After breakfast we piled everyone into the car and headed for the Vale da Lua, the Valley of the Moon, an area of water-shaped rocks that looks like you are on the surface of the moon. Water pools in many of the craters, and, in one spot that we hiked down to, there is a wading pool, waterfalls and the rocks hang over the cool, clear water, a perfect place to jump. The road to the trailhead was only a road in the loosest definition, and we truly tested the mettle of the Outback. Macaws flew overhead as we made our way to the end of the trail through the jungle. Elise even got out of the car at one point to record a video to be used in a future Subaru commercial as we splashed through a ravine.

Everyone changed and was soon swimming. I plunged off the rocks, Sam and I explored crevasses and Elise stroked out into the middle of the pool. Afterwards, we had a car picnic out of the back of the Subaru, then we drove back into the main town of Alto Paraiso for gas and to give the guys naps and Elise and I a small opportunity to connect which is sometimes challenging when you are each respectively chasing a toddler around keeping them from going head first over a waterfall.

We had dinner at Pizzeria Lua in Sao Jorge. We walked down the dirt road under a cover of a thousand stars and arrived at an outdoor pizzeria comprised of pockets of light. It was as if the entire place were made up not of tables or chairs or physical objects, but built from modes of lights connected to one another. The bar was one point of lavender light, the pizza oven another warm flicker, the fire pit a third, candles on the rustic wood picnic tables and bare light bulbs over the perfectly green, perfectly manicured pool table, the only thing perfectly manicured in Sao Jorge, but most certainly not the only thing perfectly green.

On Monday we before heading home we stopped at a waterfall called Almecegas. The trail split and we had our choice of Almecegas I or Almecegas II and we choose Almecegas I. We will have to go back and find out someday if Almecegas II may have been the less difficult hike. I remember seeing on the guide back at the pousada that the difficulty level of the trail was ‘easy’ so the map must have been referring to a completely different trail than the one we hiked, because it was by far one of the most technical trails I ever hiked. I am certain it is the most technical trail I have ever hiked with Pete on my back and am certain is the most technical trail Sam has ever hiked.
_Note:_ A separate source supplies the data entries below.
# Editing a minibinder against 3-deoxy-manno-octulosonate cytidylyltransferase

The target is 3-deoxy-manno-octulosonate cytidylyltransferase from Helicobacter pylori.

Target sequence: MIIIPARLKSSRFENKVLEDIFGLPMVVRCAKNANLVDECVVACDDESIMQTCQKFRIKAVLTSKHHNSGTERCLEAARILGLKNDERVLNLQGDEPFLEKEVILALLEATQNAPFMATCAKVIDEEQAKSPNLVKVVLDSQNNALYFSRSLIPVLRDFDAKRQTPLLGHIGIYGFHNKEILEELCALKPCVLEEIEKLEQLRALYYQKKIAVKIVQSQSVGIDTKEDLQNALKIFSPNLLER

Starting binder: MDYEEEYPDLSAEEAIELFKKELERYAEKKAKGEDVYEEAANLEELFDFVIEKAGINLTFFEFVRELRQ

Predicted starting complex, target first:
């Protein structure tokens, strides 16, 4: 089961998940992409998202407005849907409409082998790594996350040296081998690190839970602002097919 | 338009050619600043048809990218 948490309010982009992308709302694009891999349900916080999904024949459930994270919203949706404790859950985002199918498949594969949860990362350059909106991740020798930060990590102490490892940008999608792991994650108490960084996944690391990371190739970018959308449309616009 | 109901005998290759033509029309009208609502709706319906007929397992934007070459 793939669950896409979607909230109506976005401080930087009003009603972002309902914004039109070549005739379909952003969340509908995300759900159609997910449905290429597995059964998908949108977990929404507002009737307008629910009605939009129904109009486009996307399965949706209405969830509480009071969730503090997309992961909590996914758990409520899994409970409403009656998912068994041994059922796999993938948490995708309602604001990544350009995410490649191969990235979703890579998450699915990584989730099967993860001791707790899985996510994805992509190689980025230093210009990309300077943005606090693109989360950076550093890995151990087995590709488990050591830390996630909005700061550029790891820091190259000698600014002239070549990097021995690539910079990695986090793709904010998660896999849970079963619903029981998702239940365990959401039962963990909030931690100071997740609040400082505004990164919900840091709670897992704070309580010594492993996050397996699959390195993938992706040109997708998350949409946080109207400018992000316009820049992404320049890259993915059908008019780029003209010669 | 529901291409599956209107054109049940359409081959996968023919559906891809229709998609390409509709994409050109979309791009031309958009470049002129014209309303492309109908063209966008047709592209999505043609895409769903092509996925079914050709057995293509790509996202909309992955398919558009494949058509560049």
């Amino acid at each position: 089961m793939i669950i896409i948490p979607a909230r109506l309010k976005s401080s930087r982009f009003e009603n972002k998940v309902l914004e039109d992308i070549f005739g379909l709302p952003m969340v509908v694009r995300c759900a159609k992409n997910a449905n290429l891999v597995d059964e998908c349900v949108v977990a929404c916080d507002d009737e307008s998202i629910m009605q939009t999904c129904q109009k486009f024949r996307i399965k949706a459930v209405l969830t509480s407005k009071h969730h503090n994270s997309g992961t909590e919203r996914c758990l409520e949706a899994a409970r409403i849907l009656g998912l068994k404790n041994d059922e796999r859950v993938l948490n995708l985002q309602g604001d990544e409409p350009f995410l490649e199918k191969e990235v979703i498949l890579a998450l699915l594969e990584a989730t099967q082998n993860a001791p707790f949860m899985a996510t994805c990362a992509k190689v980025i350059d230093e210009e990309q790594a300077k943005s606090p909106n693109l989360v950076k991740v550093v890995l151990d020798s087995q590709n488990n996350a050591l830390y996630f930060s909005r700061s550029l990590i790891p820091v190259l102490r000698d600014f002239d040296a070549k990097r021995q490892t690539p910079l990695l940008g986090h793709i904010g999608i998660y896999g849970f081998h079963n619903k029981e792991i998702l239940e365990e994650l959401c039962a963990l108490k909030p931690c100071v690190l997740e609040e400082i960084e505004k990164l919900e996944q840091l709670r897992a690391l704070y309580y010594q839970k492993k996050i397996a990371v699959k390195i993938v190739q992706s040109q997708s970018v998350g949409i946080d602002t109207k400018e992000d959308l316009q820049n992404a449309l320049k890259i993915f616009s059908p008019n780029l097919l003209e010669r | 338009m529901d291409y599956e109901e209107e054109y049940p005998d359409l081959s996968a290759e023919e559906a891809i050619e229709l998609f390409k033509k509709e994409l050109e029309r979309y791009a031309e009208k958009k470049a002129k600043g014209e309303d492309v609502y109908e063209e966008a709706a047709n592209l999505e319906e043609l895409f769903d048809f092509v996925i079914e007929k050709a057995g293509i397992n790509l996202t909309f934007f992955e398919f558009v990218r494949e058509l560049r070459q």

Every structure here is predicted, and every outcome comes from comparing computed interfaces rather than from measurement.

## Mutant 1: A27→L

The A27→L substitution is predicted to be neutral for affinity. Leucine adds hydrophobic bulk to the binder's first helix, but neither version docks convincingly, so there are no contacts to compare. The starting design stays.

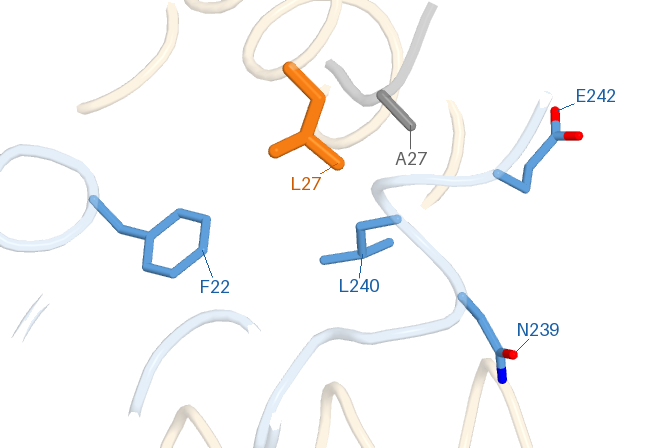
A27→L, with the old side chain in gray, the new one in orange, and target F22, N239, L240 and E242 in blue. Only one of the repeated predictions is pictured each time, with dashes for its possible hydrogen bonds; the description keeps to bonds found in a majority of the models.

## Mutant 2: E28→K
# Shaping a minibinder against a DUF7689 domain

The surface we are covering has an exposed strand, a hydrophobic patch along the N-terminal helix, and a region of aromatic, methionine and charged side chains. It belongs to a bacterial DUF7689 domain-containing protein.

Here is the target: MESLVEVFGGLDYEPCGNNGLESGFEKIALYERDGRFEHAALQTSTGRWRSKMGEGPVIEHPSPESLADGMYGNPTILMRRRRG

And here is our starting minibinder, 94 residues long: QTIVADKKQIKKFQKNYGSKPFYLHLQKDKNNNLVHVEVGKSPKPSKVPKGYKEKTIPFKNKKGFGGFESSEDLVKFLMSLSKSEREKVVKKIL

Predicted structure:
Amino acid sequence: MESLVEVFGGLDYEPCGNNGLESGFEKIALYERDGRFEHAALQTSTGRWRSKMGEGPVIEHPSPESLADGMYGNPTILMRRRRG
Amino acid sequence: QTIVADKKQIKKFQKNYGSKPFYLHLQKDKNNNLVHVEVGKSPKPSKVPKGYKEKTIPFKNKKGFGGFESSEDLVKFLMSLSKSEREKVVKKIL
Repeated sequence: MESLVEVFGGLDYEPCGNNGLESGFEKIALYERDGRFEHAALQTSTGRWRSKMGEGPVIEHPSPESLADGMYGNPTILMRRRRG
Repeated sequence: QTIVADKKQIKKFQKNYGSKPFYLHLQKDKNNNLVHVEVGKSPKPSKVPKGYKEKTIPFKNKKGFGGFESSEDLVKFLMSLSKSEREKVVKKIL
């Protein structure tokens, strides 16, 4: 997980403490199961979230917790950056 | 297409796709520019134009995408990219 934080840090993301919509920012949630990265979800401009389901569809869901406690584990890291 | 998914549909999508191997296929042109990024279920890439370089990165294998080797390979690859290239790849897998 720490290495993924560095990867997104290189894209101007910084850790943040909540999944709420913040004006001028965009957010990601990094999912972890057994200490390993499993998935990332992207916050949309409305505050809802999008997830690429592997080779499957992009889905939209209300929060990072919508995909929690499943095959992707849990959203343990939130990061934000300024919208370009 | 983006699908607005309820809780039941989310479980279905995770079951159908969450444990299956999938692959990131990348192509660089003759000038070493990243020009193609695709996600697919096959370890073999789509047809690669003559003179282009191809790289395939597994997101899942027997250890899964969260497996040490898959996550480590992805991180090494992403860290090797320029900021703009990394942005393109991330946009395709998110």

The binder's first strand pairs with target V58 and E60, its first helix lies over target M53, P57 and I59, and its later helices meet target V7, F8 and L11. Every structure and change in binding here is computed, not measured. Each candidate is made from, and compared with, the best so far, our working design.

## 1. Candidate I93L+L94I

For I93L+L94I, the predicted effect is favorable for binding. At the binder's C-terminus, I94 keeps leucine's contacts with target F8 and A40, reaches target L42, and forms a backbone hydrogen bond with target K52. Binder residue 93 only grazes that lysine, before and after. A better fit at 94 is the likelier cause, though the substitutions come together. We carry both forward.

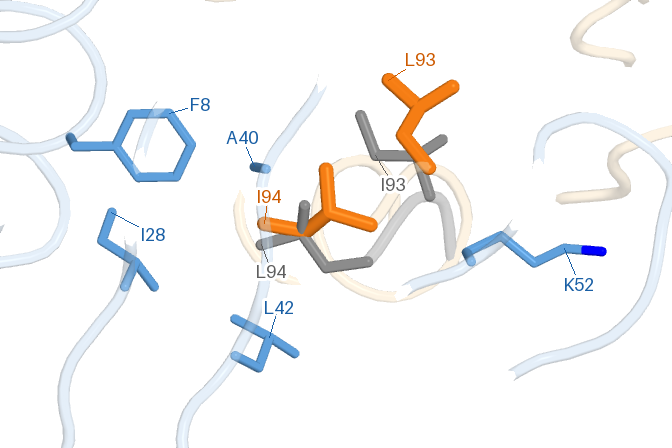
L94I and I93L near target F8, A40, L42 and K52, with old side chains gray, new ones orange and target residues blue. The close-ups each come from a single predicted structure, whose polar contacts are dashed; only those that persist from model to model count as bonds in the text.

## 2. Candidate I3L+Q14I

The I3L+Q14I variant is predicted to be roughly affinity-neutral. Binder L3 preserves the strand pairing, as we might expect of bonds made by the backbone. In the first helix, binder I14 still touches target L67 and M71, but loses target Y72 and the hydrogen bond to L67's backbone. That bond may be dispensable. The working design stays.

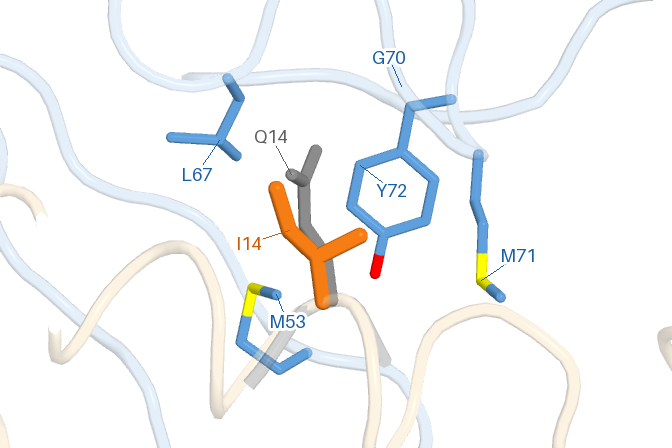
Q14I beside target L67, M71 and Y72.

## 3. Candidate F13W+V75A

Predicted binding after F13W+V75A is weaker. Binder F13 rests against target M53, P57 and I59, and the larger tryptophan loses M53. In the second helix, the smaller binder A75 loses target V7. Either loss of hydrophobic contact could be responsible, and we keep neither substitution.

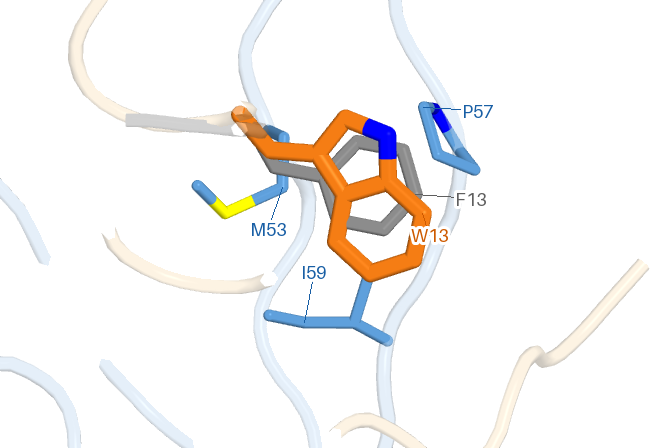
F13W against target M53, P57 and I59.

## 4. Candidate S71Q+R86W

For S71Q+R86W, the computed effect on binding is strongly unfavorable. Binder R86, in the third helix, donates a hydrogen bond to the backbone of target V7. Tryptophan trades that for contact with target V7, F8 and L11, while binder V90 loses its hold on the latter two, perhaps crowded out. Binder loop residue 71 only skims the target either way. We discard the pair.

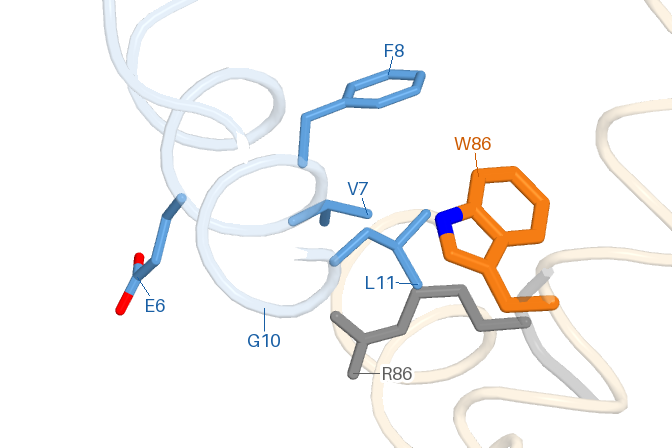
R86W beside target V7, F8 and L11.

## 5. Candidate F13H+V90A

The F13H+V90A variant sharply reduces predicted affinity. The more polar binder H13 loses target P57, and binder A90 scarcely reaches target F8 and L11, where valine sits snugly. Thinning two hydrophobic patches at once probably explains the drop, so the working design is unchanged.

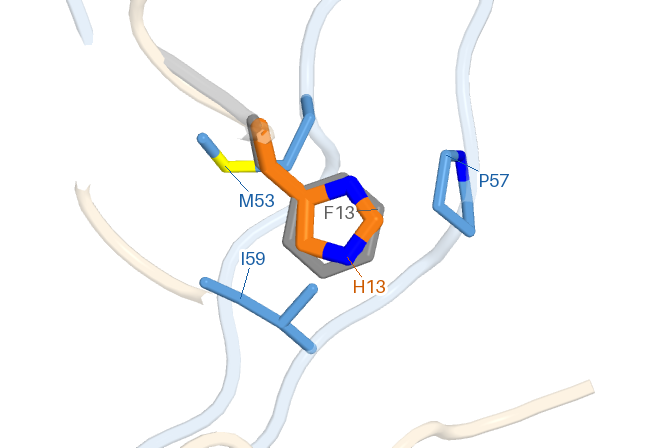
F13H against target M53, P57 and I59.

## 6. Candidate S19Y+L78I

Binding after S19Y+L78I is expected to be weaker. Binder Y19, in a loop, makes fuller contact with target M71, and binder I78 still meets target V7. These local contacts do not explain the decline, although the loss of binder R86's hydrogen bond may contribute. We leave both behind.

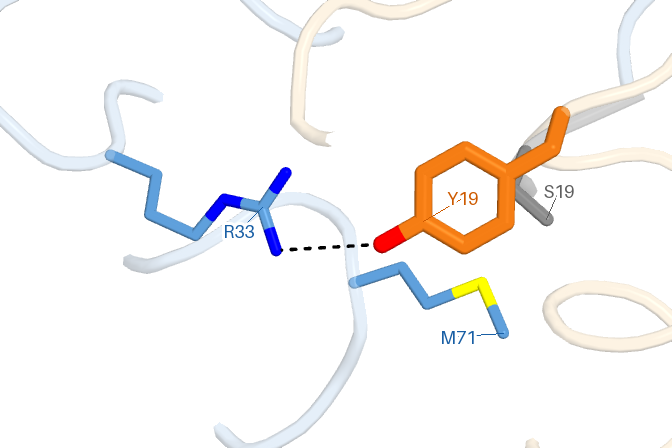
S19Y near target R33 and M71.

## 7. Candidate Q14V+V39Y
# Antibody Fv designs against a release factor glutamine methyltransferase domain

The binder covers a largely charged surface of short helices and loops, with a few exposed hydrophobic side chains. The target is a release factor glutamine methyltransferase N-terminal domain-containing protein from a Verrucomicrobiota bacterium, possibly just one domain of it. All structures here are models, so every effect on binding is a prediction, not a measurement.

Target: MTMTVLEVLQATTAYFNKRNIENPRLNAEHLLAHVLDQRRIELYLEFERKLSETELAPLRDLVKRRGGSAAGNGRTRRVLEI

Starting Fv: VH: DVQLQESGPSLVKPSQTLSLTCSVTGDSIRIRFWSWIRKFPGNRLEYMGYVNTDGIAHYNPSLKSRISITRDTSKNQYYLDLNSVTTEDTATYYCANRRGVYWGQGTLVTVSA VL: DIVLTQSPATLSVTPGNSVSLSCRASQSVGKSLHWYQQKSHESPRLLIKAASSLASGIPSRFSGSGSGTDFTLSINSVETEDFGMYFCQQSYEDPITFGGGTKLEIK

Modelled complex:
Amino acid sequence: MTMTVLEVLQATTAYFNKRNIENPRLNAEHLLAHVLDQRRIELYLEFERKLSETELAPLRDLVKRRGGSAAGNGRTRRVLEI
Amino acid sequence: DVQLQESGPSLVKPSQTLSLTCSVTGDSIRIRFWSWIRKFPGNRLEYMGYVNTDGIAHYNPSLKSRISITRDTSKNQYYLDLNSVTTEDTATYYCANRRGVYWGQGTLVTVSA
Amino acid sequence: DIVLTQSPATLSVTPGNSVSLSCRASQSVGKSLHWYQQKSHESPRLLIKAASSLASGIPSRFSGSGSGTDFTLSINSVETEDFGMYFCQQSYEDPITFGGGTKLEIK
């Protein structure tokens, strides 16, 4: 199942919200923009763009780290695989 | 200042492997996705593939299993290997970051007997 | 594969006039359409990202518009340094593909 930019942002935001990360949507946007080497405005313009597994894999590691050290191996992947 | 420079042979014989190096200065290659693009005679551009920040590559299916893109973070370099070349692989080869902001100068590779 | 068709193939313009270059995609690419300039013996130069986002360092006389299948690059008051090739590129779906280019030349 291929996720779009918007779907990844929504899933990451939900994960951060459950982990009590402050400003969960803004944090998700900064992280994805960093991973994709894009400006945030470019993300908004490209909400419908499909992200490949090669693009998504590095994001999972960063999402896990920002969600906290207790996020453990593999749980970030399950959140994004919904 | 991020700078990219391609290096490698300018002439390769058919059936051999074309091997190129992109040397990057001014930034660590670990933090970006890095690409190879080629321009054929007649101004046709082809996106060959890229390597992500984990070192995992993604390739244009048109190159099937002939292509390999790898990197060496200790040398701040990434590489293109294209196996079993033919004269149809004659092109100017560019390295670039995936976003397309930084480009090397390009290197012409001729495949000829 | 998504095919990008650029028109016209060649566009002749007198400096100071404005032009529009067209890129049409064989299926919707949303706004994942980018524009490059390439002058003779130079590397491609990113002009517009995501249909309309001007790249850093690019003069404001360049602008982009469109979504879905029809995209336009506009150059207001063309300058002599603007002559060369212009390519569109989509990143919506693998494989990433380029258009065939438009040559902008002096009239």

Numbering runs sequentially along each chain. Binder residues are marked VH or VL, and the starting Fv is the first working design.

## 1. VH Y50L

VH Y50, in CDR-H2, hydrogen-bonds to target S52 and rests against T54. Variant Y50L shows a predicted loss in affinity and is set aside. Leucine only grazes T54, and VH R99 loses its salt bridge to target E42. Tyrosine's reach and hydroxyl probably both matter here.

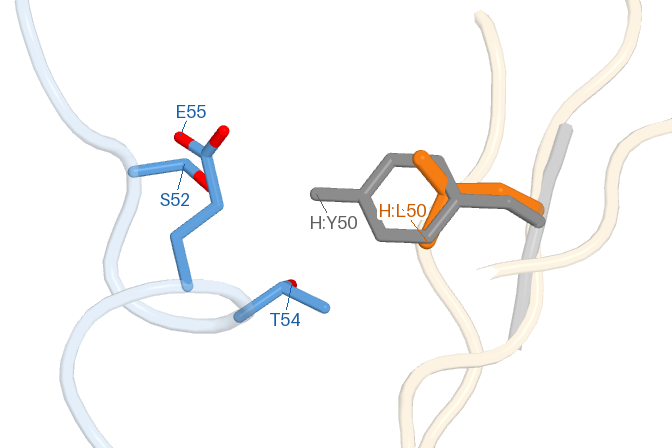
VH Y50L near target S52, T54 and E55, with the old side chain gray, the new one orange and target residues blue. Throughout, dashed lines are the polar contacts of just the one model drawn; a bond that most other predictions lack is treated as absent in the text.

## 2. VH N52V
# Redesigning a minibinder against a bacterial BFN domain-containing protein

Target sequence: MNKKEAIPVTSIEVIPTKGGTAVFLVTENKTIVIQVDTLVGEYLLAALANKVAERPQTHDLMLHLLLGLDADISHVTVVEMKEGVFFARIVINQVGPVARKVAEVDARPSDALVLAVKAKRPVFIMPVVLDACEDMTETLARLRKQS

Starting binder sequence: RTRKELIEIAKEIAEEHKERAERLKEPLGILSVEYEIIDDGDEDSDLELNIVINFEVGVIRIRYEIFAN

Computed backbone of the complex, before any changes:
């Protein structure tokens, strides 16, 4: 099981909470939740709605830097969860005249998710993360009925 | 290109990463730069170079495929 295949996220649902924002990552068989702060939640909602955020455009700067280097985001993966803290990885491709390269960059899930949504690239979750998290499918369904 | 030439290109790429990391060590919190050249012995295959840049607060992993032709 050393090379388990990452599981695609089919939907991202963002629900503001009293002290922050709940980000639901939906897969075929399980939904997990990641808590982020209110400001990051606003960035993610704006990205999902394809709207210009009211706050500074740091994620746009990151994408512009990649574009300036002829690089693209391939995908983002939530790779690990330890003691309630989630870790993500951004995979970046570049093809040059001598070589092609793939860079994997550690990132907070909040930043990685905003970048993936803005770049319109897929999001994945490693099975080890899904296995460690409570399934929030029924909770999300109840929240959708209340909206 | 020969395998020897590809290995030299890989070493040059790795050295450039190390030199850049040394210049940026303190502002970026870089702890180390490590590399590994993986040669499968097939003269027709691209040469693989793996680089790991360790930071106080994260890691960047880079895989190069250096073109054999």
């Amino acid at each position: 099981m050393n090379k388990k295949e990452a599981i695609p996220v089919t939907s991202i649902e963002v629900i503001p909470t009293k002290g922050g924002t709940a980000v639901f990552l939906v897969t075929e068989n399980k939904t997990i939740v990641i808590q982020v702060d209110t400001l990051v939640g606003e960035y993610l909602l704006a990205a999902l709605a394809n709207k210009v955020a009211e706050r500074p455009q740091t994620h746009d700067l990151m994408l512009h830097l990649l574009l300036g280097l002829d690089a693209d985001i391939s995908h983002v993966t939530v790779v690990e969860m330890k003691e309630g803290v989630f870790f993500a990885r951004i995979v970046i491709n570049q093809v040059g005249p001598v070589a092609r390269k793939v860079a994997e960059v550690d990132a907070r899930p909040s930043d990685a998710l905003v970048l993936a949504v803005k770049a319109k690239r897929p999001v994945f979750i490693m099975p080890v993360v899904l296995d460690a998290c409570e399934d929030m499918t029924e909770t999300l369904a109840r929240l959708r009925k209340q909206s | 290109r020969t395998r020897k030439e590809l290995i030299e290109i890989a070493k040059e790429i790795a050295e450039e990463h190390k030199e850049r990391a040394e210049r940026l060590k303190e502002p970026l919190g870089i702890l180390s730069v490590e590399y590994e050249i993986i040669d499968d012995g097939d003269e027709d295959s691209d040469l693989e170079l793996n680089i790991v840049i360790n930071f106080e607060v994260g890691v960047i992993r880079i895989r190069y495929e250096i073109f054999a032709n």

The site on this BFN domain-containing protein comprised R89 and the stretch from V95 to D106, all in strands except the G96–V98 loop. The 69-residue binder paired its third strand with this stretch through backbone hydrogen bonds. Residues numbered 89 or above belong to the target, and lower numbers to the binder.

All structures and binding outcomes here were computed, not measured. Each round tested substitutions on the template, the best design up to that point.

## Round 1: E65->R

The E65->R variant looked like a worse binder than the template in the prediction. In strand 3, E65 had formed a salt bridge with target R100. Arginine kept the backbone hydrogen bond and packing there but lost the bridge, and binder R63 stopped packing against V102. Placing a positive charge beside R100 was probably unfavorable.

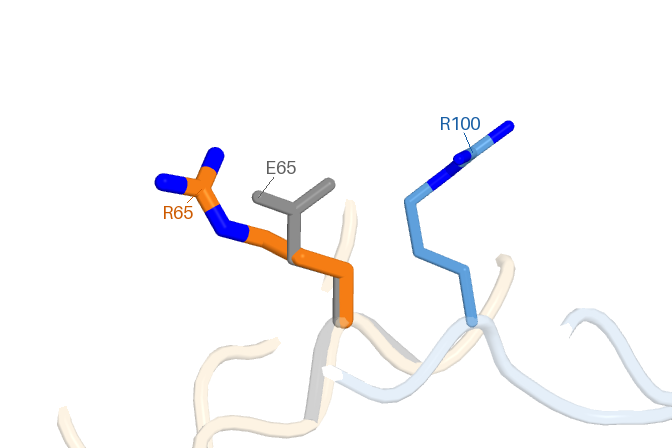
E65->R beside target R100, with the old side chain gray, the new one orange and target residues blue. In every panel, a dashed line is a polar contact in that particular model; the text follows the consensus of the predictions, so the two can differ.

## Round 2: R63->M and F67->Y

Somehow he convinced us that he needed to bring his sand digging tools and his plastic dump truck, so I had to lug those over the pass, too, like a sherpa. Sam was awesome, though. He skipped and darted over rocks like an old hiking pro and I see bright paths in his hiking/rock climbing future.

Almecegas was a beautiful, many-tiered waterfall. We stopped at the top of the waterfall and Pete and I looked over while Sam played in the shallow river. There were tiny fish swimming in the stream and for some reason we got the idea that we were going to catch one, but all we had at our disposal was Sam’s plastic dump truck, so we spent the better part of the next hour submerging the truck in the stream, trying to bait the fish into the bed of the truck with Cheerio dust then yanking the truck out of the river, hoping one of the fish was captured in the bed, but to no avail. We were lucky our plan that evening didn’t involve having to catch our dinner.

2 comments:

Natalie said...

Sounds gorgeous. Let's see some pictures!

FFF said...

Nice writing. I'm heading to the Chapada dos Veadeiros tomorrow and I was looking for some who wrote about it in a more personal way on the net. The funny thing is that, even though I live in Brasília (pretty close to the Chapada), I had to read it from a foreign person. Best for u!